→ **WHAT NEEDS TO BE DONE**: Among these entries, how many lines contain "below"? Say the number and nothing else.
SUPPLIED DATA Block Start
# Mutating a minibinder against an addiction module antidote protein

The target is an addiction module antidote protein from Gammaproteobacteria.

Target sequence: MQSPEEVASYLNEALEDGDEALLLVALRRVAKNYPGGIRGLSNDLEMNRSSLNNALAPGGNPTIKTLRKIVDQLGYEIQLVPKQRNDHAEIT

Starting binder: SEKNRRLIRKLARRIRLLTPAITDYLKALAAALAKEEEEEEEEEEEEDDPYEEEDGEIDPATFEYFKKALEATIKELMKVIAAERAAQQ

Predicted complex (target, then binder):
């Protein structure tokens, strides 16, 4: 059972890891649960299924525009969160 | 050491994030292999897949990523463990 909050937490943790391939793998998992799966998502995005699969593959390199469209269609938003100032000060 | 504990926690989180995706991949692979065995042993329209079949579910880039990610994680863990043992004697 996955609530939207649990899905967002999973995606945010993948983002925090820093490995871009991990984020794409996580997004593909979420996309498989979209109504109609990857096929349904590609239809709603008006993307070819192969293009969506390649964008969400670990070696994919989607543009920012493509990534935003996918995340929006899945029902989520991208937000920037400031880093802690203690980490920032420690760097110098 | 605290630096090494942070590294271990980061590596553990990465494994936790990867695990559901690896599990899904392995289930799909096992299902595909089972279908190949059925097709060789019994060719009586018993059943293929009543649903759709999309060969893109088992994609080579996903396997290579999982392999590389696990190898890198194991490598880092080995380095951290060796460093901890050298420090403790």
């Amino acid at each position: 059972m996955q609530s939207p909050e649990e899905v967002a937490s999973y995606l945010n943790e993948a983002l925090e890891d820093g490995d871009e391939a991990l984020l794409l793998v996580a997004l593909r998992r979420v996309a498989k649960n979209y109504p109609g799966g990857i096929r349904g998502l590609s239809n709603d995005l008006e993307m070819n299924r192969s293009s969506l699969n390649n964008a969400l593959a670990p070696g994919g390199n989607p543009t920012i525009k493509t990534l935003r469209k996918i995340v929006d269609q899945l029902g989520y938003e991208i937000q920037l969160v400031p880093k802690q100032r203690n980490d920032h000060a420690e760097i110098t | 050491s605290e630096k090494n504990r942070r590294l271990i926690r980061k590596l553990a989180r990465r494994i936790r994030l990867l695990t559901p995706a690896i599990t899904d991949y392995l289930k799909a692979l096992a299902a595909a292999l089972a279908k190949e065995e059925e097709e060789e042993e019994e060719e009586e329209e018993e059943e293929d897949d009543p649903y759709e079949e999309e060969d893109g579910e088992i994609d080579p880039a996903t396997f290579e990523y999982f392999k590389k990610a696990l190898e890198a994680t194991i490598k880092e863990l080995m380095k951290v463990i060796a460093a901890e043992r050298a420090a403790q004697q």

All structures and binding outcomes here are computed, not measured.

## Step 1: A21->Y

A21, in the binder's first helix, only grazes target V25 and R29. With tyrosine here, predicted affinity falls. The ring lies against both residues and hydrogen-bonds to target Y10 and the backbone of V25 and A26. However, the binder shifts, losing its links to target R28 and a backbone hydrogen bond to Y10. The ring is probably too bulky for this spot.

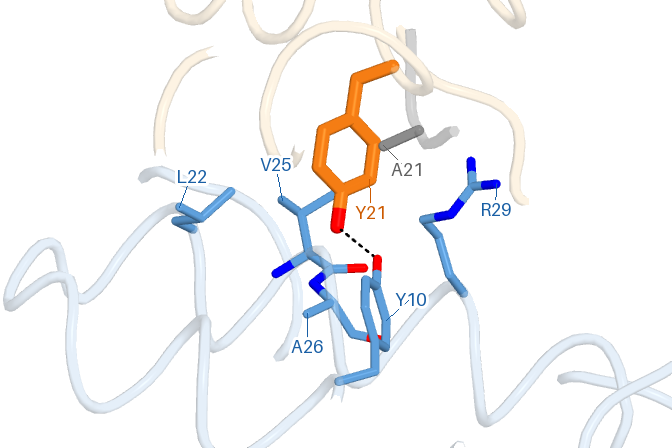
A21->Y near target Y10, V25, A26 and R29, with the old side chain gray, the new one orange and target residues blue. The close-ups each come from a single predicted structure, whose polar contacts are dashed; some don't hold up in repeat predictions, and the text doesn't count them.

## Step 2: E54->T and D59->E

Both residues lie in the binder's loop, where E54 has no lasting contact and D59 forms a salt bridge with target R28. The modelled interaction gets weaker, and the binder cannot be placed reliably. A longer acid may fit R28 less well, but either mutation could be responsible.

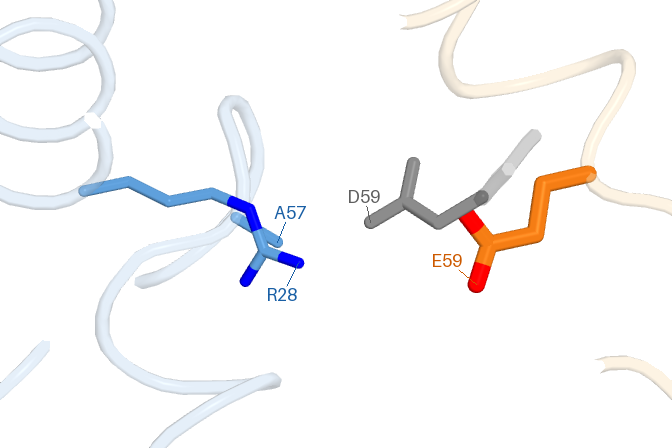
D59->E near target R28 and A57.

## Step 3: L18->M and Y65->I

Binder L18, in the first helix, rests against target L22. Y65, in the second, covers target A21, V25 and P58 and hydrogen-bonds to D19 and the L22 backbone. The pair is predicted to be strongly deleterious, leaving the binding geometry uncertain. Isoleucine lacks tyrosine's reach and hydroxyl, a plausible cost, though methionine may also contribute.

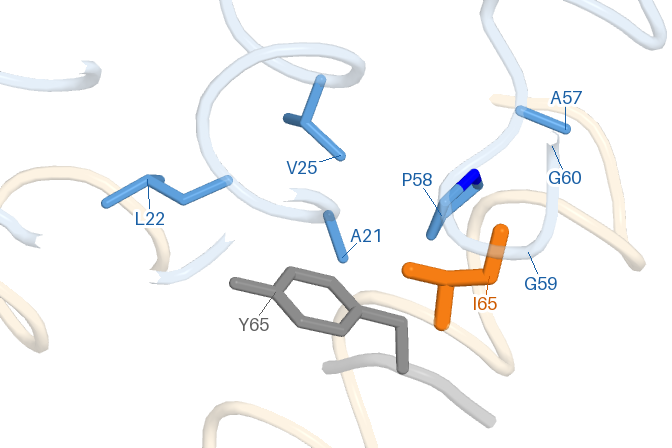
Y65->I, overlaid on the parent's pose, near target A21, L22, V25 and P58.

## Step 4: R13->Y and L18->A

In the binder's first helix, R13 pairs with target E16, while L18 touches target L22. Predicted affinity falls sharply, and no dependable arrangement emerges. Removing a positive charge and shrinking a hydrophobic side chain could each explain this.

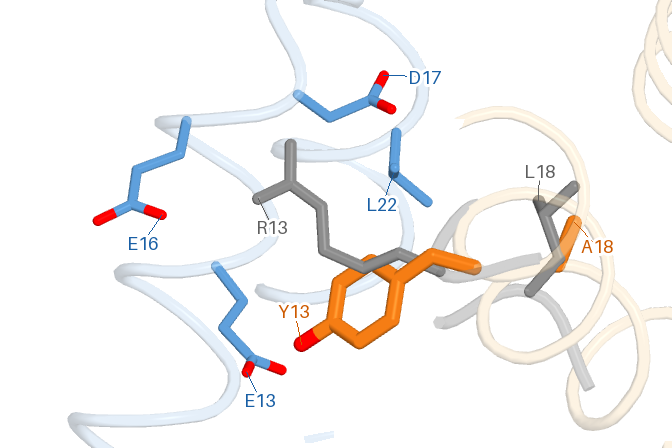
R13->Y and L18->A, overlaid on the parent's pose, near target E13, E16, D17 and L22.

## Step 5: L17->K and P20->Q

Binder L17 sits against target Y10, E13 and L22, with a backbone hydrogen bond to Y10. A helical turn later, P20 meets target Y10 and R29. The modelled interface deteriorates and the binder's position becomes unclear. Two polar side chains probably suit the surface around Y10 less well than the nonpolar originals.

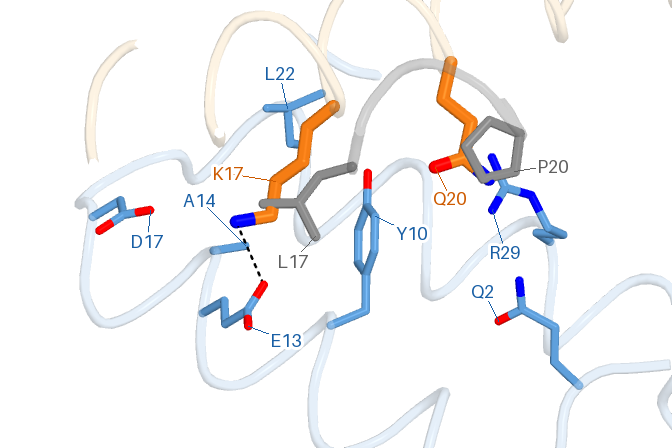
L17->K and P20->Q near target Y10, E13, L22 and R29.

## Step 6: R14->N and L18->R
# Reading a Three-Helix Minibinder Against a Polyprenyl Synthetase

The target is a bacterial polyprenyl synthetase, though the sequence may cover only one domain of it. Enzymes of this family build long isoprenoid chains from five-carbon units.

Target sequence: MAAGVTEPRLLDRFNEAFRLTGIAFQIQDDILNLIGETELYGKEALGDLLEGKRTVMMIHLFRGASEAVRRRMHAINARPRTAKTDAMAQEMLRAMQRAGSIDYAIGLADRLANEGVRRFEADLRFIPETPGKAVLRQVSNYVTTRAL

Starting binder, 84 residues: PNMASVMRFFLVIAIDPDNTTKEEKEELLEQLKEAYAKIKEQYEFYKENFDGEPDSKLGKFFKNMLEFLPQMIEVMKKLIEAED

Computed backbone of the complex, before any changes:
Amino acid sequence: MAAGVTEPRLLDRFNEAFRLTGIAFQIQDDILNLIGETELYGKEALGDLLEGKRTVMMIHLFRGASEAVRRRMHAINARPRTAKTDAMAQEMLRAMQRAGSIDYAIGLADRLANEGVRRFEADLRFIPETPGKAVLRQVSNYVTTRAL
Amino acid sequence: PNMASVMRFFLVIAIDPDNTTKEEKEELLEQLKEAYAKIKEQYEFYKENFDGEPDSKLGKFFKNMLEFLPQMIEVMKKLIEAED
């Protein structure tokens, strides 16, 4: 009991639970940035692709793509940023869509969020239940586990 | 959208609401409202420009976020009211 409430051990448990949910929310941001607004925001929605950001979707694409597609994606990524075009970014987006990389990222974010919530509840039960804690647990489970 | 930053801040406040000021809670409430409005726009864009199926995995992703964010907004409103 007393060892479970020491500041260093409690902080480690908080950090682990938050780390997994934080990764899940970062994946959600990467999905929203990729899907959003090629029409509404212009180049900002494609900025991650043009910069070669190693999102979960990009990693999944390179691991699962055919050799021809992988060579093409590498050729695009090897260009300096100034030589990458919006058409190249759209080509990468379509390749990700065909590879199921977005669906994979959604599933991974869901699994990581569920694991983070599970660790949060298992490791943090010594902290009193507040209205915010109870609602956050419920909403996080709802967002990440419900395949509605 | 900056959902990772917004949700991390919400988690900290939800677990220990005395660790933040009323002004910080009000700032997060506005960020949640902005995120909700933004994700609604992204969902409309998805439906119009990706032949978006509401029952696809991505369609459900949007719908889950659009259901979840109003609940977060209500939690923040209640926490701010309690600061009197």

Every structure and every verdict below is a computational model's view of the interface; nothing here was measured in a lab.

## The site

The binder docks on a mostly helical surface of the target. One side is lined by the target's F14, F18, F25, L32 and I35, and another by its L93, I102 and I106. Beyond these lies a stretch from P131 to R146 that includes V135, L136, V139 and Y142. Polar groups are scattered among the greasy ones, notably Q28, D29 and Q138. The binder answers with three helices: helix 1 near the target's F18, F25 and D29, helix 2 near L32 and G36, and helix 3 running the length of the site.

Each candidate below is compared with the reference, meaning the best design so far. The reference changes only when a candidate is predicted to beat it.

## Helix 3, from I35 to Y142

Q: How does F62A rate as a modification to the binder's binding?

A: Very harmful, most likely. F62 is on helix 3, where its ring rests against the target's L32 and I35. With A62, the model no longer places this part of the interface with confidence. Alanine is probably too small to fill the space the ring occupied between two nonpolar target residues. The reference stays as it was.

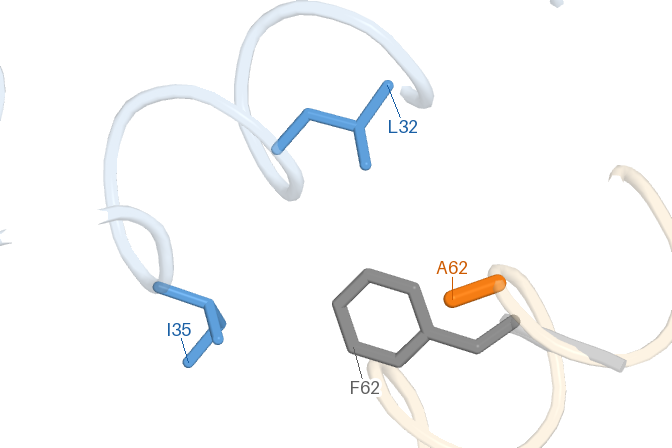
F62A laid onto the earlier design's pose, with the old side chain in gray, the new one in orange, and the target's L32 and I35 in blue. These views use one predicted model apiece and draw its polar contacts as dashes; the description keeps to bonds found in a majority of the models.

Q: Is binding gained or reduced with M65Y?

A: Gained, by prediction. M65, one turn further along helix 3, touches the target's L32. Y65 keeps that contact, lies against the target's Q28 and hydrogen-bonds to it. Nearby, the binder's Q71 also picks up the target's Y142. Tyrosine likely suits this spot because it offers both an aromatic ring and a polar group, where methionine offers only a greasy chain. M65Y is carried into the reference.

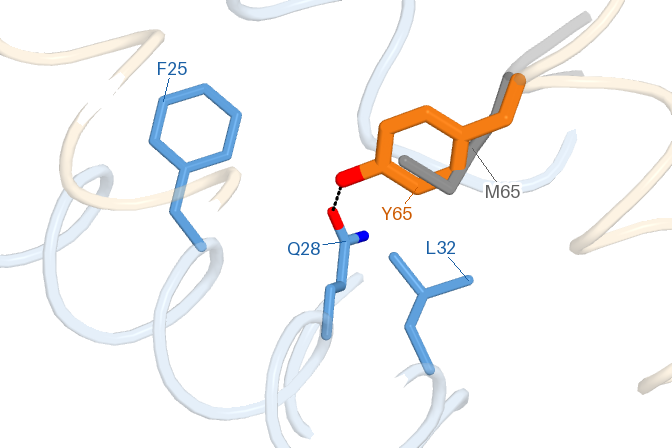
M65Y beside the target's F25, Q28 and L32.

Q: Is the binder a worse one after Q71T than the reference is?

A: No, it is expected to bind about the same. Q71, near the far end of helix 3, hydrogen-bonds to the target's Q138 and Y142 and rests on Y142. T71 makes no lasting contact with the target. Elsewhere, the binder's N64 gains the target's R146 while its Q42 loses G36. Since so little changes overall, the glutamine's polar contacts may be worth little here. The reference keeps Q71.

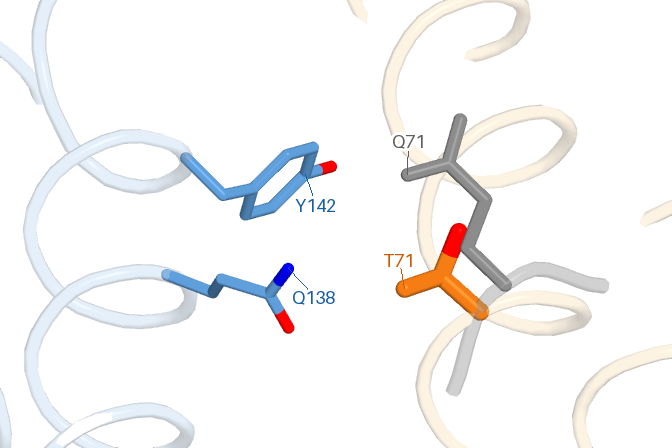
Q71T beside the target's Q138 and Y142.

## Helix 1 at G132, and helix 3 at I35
SUPPLIED DATA Block End
→ **RESPONSE AREA**: 2